Buna nazaran gelecek 20 yılda nüfus artacak lakin nüfusun artış oranı azalacak. 2040 yılında 1,4 milyar insanın dünya nüfusuna eklenesi ve global nüfusun 9,2 milyara ulaşması bekleniyor.
Çalışan nüfus oranının bugünkü yüzde 64’ten yüzde 59’a yükselmesi, 65 yaş üstü nüfusun artması, orta sınıf ve fakir nüfusların birebir oranda kalması ve kentleşme oranının yükselmesi bekleniyor. 2020’de yüzde 18,8 düzeyinde olan 65 yaş üstü nüfusun, 2040’ta yüzde 26’ya ulaşacağı kestirim ediliyor.
Orta sınıfların gelirleri yükselirken fakir bölümün geliri düştüğü için gelir uçurumunun arttığı hatırlatılan raporda, gelecek 20 yılda yapay zeka ve teknolojinin orta sınıfa istihdam sağlayan birtakım işlerin yerine geçeceği ve orta sınıfın gelirinde azalma olacağı kestirimine de yer veriliyor.
Bayanların birinci çocuk doğurma yaşı ve ortalama çocuk doğurma oranı da 4,9’a düştü. Gelişmiş ülkelerde bu oran 3’ün altında. Bayan ve erkekler ortasında istihdam, siyasi hayata iştirak, eğitim, sıhhat hizmetlerine erişim üzere bahislerde en büyük uçurum ve adaletsiz dağılım, bayanların aleyhine Arap ülkelerinde görüldü.
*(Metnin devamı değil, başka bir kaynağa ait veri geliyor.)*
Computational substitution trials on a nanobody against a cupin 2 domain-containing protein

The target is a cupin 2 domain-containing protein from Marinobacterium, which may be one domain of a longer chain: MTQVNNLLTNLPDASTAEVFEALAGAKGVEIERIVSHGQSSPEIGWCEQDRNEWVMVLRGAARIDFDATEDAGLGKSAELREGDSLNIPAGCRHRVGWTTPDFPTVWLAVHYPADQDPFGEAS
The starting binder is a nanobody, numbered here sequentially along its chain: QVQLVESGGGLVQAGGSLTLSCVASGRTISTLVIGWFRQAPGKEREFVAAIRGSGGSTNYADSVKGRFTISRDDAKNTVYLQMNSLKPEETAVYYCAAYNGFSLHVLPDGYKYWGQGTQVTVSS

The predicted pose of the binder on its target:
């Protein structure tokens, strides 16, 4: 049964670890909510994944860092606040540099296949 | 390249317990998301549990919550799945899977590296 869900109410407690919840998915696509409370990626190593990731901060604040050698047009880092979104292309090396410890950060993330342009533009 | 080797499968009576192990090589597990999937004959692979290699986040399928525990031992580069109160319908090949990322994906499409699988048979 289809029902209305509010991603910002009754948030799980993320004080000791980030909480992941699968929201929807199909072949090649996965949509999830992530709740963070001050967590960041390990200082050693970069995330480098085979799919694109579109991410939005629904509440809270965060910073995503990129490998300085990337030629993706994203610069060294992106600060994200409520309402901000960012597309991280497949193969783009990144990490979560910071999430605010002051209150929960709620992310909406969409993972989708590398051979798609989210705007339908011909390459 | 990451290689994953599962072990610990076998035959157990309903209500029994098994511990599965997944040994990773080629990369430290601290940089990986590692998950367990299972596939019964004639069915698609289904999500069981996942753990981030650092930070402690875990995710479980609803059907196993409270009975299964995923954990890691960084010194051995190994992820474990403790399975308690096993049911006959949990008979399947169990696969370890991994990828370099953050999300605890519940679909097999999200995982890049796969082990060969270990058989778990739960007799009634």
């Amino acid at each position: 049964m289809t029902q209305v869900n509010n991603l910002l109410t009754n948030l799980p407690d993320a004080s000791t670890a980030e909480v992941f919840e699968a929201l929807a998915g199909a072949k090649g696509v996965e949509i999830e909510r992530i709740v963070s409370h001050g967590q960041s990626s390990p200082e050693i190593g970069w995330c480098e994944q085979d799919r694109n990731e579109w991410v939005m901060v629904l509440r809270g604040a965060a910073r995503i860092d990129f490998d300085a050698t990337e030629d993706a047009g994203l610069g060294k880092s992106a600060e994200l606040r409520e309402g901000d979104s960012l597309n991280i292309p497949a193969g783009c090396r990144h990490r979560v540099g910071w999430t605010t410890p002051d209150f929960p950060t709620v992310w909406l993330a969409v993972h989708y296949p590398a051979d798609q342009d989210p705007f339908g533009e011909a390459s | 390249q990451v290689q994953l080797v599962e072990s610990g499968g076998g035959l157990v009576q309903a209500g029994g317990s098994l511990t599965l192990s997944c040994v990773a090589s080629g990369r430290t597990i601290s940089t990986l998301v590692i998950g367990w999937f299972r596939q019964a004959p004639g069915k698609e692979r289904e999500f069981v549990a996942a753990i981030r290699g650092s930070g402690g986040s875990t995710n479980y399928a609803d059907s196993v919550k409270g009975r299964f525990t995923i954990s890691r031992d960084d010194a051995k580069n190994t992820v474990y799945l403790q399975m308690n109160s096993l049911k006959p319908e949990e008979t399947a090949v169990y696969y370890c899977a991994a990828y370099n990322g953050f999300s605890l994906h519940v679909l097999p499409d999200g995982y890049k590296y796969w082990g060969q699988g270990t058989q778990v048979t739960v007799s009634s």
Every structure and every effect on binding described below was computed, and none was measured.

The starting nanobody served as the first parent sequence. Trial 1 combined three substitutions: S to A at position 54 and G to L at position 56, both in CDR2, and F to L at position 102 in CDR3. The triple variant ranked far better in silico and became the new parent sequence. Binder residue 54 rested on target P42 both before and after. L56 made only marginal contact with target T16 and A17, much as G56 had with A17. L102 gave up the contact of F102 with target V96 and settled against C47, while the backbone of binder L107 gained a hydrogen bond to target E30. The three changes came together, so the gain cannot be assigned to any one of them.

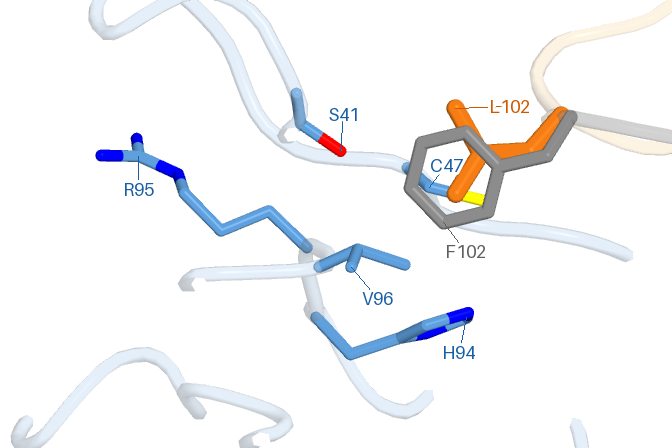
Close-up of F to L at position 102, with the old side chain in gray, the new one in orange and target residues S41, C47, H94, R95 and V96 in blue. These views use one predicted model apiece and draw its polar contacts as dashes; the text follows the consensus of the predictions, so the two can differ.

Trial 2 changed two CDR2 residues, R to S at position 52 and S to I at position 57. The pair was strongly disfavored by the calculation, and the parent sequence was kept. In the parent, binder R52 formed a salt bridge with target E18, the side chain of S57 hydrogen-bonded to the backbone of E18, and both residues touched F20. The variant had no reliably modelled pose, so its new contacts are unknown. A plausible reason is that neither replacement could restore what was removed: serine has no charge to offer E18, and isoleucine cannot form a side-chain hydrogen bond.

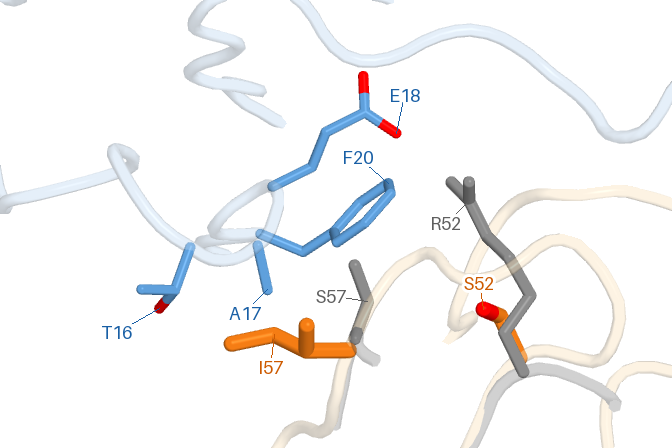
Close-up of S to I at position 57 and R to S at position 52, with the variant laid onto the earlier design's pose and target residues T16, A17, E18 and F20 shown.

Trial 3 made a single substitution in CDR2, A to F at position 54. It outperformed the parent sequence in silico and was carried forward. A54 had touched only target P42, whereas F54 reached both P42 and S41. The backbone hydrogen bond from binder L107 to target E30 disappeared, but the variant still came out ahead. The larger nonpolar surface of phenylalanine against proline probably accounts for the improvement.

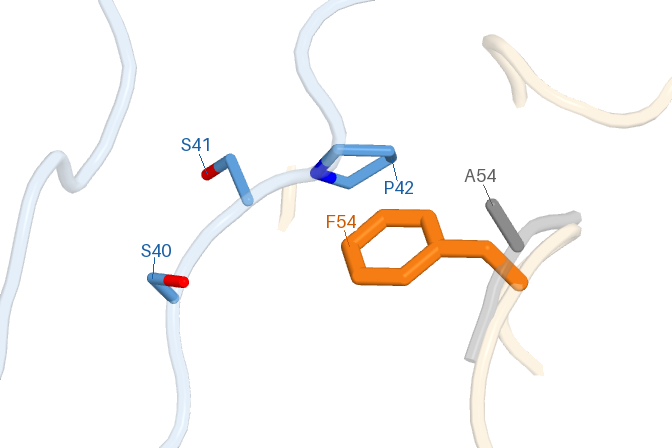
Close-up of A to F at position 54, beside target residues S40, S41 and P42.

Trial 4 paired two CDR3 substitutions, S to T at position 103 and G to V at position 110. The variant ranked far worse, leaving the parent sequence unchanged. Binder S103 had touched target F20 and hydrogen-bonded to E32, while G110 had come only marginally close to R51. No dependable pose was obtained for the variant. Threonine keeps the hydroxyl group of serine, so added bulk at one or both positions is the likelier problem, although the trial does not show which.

Asya ülkelerindeki ekonomik büyümenin 2030’lar uzunluğu da devam edeceği varsayımına yer verilen raporda, bu büyümenin suratının yavaşlayacağı ve muhtemelen 2040’ta hâlâ ABD ve Avrupa’daki sayılara ve ekonomik tesir gücüne erişemeyecekleri tabir ediliyor.
GLOBAL BAĞLANTI ARAÇLARININ GELİŞMESİ TOPLUMLARI BÖLDÜ
Teknoloji, ticaret ve insan hareketliliği sebebiyle global çapta bağlantının büyük oranda arttığı son devirde, farklı kümeler ortasındaki tansiyonun arttığı ve daha fazla bölünmüş toplumla karşılaşıldığı yazıyor.
2018’de internete erişimi olan 10 milyar aygıtın kullanıldığını, 2025’te bu sayının 64 milyara çıkacağını ve sonuç olarak toplumlar ortasındaki farklılık ve bölünmenin artabileceği de raporda söz ediliyor.